* Task: Copy every line of the following data that includes the string "tryptophan".

--- Dataset content ---

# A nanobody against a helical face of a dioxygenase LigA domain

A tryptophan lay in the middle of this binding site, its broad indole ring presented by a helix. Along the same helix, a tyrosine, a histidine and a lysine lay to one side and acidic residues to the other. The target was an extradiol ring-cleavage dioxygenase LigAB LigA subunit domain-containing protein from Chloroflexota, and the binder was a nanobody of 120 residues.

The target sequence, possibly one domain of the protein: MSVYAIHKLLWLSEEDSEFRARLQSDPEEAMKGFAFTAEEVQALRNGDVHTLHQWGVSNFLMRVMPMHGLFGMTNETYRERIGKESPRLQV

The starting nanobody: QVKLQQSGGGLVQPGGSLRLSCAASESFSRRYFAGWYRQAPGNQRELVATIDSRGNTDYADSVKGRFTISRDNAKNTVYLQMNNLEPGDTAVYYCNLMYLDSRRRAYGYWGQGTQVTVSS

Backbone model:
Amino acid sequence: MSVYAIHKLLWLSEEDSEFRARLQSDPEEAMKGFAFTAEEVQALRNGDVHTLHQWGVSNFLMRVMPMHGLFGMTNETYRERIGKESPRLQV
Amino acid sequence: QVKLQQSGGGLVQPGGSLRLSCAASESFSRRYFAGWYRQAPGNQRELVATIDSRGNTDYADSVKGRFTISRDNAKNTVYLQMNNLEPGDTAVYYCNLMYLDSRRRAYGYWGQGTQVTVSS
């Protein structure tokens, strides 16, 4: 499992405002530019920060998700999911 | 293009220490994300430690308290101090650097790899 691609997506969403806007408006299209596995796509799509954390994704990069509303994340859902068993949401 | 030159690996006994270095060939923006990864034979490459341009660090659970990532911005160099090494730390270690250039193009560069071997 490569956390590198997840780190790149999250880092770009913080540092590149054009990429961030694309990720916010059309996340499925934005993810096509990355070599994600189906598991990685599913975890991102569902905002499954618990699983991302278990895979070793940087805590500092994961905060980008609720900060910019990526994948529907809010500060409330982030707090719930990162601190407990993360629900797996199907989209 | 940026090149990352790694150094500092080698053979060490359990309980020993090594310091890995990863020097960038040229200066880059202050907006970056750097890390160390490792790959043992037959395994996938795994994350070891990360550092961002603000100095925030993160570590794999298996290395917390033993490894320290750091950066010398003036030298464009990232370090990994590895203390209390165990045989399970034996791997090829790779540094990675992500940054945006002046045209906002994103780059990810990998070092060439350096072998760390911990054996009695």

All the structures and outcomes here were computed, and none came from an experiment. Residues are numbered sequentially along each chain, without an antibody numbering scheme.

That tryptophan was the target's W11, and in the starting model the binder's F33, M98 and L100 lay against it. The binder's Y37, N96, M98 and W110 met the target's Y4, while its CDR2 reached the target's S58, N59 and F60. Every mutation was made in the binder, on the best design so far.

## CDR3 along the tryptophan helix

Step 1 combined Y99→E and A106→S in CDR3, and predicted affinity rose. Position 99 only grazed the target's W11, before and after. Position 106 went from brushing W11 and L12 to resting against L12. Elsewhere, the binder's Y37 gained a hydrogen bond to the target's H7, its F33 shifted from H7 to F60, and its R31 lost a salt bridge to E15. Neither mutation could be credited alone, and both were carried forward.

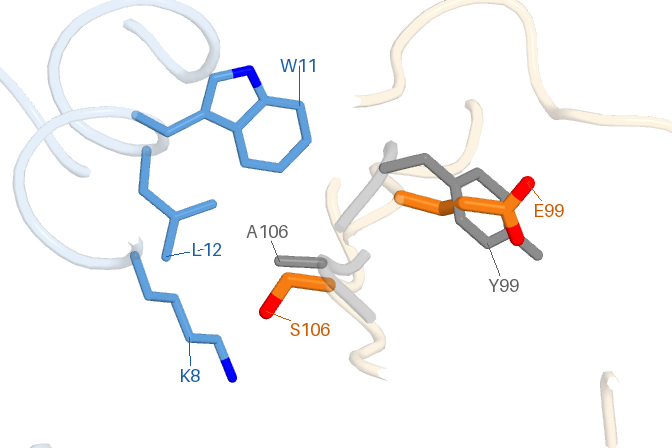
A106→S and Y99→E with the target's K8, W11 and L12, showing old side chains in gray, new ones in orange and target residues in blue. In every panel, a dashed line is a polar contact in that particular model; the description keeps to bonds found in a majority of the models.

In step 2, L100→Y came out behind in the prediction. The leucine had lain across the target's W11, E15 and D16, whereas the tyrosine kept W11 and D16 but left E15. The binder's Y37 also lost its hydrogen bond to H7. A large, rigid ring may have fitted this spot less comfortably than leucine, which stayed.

---

* Finished exercise:
A tryptophan lay in the middle of this binding site, its broad indole ring presented by a helix. Along the same helix, a tyrosine, a histidine and a lysine lay to one side and acidic residues to the other. The target was an extradiol ring-cleavage dioxygenase LigAB LigA subunit domain-containing protein from Chloroflexota, and the binder was a nanobody of 120 residues.
That tryptophan was the target's W11, and in the starting model the binder's F33, M98 and L100 lay against it. The binder's Y37, N96, M98 and W110 met the target's Y4, while its CDR2 reached the target's S58, N59 and F60. Every mutation was made in the binder, on the best design so far.
## CDR3 along the tryptophan helix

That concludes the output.